Lindi Ortega’s “You Ain’t Foolin’ Me” opens with the sound of her steady stomping boots, a roguish start to the smirking new track. The song is Ortega’s latest release from her forthcoming album Liberty, out on March 30th.
Ortega calls “You Ain’t Foolin’ Me” the sassy antithesis of the infamous southern slur, “Bless your heart,” one that’s usually accompanied by a rolled eye and shaking head. She doesn’t waste any time sugar-coating the shade in this track, as she deviously calls out less-than-loyal friends, analogizing them to lions dressed in sheep’s clothing.

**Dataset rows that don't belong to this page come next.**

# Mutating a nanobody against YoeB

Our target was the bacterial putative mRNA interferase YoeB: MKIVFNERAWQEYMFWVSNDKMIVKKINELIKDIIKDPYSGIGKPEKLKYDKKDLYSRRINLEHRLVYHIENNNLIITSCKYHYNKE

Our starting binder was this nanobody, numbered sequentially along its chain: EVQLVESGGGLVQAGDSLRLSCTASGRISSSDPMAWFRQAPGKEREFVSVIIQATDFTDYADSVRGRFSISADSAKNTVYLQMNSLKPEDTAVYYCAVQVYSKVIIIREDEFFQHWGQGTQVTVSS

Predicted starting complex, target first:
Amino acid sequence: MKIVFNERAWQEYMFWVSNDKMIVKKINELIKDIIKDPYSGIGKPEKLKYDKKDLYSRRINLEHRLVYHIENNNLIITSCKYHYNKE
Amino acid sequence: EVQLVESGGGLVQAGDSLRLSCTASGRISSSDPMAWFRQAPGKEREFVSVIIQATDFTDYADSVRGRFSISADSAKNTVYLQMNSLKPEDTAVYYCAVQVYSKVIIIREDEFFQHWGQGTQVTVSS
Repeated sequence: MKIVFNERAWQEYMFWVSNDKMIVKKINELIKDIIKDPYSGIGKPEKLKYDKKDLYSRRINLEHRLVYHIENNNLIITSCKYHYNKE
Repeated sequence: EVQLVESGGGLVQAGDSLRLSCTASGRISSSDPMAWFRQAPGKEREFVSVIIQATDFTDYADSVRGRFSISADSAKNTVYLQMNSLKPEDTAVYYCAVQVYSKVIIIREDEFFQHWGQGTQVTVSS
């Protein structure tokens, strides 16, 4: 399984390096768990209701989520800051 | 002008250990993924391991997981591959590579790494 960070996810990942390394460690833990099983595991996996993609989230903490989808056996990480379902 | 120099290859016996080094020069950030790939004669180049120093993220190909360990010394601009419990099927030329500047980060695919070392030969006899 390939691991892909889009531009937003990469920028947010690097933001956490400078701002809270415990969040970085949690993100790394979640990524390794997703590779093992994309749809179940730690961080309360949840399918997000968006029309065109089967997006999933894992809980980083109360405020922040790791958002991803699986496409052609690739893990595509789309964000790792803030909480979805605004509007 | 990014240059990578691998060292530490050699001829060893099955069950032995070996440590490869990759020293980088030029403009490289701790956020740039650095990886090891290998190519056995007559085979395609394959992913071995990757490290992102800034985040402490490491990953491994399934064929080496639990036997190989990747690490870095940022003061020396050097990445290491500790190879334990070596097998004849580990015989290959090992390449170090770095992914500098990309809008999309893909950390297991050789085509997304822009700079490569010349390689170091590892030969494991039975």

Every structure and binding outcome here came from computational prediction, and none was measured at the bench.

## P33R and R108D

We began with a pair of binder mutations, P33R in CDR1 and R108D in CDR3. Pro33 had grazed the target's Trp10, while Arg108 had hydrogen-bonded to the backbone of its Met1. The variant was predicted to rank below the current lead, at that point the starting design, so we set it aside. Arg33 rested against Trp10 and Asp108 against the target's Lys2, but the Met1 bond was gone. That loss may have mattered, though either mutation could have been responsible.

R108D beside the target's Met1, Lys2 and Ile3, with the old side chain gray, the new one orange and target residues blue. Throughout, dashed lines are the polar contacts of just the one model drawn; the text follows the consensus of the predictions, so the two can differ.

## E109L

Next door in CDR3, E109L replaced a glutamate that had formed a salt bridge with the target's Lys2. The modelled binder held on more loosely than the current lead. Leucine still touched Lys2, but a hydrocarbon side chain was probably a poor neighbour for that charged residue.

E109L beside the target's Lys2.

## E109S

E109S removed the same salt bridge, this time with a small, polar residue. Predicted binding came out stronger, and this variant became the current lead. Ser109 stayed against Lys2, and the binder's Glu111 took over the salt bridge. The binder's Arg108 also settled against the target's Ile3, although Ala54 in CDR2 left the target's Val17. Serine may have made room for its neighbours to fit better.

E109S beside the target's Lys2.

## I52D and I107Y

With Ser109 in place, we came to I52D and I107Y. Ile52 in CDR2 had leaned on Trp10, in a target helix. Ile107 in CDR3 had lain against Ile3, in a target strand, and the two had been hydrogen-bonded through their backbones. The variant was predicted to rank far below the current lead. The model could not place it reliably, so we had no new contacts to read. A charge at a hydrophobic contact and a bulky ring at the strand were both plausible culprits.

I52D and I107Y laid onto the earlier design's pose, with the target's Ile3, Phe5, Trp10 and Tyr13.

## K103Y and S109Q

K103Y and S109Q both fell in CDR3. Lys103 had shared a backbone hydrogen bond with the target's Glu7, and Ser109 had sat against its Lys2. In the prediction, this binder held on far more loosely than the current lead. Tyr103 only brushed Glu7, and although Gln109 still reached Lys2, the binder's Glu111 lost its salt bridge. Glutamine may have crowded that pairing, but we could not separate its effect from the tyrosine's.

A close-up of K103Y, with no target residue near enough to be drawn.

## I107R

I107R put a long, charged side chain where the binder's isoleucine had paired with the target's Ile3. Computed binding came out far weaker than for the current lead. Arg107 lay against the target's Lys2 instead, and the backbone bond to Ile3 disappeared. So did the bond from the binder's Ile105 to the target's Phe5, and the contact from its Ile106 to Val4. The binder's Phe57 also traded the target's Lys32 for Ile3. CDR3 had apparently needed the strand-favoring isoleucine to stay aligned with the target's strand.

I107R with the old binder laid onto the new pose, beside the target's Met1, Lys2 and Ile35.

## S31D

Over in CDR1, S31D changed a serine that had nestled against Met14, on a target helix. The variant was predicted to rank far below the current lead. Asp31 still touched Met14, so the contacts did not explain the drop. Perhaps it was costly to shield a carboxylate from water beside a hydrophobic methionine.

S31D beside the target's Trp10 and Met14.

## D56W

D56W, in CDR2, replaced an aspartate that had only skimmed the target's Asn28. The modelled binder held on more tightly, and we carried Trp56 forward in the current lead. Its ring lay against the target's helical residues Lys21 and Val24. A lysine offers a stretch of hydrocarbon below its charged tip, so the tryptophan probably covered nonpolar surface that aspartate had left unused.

Still, in true southern fashion, Ortega pseudo-kindly addresses the accused with an endearing title, then just as quickly turns to lay it out without reserve: “My dear friend / Why must you insist we pretend / That you don’t wish that I was dead / I know that’s how you feel.” She snarls each scornful verse over a pulsating backing track until the song comes flaring up in the chorus, as Ortega sings the punchy line, “You think you’re fooling me, but you ain’t.”
About “You Ain’t Foolin’ Me,” Ortega said:
In this song, our character has some unsavory friends – particularly the backstabbing two-faced variety. But he/she is wise to this and knows maybe it’s time to give these friends the boot. Some Southerners say the phrase “bless your heart” may have negative connotations, and while it appears like a lovely thing to say, it is sometimes meant in a mean-spirited way. I was drawing from that concept when I wrote this song. The mean folks parading as angels but we know they ain’t no angels.
You can listen to “You Ain’t Foolin’ Me” above.